尹蔓从来没和大宛分开过这么久,平日里也不敢想她,两人亲密无间,她从来没瞒过她任何事,想起自己消失得毫无预兆,音信全无,大宛肯定接受不了。

“其它家人呢?”

“外婆走了,我妈死了,我爸不知道在哪儿。”

她是被父母抛弃的人,外婆一直以为她年纪小不懂,然而童年作为人格塑造期,因为弱小无助,所遭受的任何挫折都格外沉重,即便事隔经年,亦让人难以恢复,耿耿于怀。“被抛弃”带来的原罪,使她在幼年时,就已对世界滋生出了不为人知的戒备。

久违的酒精浸润了她的血液,红酒初尝微酸,回味却甘醇。姜鹤远也倒上酒,他们举杯,玻璃清脆的撞击声淹没在滂沱大雨中。

她继续说道:“后来我用了很长时间才接受自己的平庸,其实这滋味挺不好受。

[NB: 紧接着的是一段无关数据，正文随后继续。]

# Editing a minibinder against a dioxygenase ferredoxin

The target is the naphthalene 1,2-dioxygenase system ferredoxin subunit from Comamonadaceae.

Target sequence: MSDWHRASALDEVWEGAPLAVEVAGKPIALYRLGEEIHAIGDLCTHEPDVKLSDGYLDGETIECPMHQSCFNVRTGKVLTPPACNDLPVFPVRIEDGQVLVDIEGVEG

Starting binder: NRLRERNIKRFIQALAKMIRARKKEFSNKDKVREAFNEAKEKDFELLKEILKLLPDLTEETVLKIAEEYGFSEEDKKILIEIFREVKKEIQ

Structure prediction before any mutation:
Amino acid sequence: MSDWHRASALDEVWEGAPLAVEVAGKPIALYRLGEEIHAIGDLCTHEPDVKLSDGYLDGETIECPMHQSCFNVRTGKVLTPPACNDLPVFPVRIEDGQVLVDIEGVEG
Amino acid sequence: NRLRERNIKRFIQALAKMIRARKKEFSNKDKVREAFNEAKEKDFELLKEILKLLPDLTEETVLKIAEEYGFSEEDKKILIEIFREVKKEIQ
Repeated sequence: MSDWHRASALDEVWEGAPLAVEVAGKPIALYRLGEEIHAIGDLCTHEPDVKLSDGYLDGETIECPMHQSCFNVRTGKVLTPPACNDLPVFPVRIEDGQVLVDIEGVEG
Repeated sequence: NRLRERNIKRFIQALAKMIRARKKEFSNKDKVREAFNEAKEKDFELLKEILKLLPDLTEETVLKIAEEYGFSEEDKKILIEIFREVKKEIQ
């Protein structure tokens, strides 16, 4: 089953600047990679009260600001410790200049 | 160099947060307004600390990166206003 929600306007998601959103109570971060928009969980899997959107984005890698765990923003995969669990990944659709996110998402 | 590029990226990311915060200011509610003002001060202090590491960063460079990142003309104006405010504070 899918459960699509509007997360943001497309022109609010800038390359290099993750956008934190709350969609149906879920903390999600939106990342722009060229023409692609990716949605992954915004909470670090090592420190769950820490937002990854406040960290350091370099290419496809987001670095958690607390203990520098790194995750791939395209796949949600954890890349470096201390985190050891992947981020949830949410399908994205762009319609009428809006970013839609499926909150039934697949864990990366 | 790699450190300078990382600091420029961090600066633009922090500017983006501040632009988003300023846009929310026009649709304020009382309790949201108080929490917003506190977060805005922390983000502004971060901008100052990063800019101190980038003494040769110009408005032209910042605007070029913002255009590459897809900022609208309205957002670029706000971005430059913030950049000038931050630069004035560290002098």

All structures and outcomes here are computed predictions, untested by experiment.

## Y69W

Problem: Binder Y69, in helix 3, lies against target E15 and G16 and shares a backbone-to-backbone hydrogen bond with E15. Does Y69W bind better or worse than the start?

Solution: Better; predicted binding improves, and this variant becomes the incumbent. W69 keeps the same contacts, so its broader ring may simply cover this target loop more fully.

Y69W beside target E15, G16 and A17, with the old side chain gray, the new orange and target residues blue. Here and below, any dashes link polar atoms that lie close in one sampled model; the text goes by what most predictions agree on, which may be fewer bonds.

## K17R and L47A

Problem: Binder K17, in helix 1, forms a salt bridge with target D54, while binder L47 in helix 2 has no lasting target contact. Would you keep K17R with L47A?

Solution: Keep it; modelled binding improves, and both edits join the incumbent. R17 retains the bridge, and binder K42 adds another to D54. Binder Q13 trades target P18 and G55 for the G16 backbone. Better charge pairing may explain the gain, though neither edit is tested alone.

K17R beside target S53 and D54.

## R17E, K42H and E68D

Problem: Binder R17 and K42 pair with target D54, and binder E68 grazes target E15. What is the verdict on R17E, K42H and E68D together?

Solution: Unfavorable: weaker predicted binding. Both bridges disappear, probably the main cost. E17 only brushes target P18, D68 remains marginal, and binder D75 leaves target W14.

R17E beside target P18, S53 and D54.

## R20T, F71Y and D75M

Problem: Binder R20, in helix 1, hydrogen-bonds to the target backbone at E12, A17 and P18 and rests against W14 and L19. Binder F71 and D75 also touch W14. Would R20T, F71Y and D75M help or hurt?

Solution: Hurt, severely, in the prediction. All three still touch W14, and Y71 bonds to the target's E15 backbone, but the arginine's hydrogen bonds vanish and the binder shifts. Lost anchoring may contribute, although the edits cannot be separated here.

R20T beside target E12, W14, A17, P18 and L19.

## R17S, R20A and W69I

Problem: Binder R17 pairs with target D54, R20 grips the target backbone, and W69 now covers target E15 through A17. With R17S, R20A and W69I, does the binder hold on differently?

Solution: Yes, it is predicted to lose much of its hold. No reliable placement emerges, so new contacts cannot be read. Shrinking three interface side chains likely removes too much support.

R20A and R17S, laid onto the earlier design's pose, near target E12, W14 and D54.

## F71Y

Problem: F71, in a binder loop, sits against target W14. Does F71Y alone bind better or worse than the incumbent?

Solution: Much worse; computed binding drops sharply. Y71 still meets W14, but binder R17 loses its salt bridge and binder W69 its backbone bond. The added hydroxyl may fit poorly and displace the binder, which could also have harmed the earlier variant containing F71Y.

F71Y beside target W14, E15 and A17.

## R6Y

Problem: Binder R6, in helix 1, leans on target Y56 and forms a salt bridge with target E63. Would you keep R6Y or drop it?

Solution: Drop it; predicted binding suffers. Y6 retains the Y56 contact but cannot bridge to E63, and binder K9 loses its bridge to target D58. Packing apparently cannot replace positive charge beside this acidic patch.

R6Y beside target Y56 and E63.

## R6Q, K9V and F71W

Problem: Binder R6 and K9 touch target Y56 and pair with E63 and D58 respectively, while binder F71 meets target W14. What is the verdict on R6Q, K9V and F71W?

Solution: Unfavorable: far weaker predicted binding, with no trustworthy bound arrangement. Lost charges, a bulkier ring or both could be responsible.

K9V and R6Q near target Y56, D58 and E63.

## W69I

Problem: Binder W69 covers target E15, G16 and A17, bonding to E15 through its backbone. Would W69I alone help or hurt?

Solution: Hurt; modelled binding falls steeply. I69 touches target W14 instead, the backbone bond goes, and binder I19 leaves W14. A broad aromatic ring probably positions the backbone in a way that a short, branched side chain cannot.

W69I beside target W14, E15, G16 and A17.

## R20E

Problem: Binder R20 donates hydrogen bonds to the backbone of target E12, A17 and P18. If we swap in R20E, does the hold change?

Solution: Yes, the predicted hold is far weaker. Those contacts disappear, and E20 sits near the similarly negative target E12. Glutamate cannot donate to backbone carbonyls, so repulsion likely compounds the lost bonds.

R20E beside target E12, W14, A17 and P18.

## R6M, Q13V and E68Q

”

“你今年多大?”姜鹤远问。

“二十。”

太小了,他想。和他的学生一般年纪,还是个小孩子。

“等你有天到了我这个年纪,也许就会想开,世间本就没有伟大可言,四荒八极,每个人都是平庸者。”他说道,“人生路长,不到临死前,谁也不知道会有多少种走向,不必给自己预设枷锁。”

“你知道我妈怎么死的么?”尹蔓却提起另一个话题,干涩地扯了扯嘴角,“自杀。”

“我以前很看不起她,为了个男人自杀,特别没出息。我发誓自己一定要好好活着,结果我也走上了她的老路。”

她翻开手腕,露出那道可怖的疤。他记得初次留意到这条疤时,她异常警戒。

尹蔓想起钱鑫:“我一个朋友,他爸从小赌钱,赌输了就打人,把他妈打跑了,又把不如意都发泄在他身上。我们在一起玩,他身上总带着伤,皮肤的颜色没什么时候是正常的。很可怜,他恨他爸恨得要死,等他终于能反抗以后,第一件事就是把他爸狠狠打了一顿。”

“后来你猜怎么着,他也染上了赌瘾。”

她在芙蓉老街见了数不胜数这样的人,姜鹤远大概难以感同身受,优秀的人只会越来越优秀,平庸的人只会越来越平庸。在底层挣扎的人们,命运从出生起就已有了它既定的轨迹,他们沿着轨道运行,脱轨的人是极少数。有时常给人一种喘不过气的无力感,无论怎么躲避,都无法逃开。

“我以前不服气。后来想明白了,家庭才是最潜移默化的基因,刻在人的骨子里,一代代延续是真正的宿命。我以为自己会是那个脱轨者,但其实和街边刚种的树没什么两样,根基太浅,风一吹,就被连根拔起,连反抗之力都没有。”

根基浅的人,活着唯求安稳,不敢冒险,连病也不敢生,深知承受不住风浪,命运轻轻一撞,可能就再也站不起来。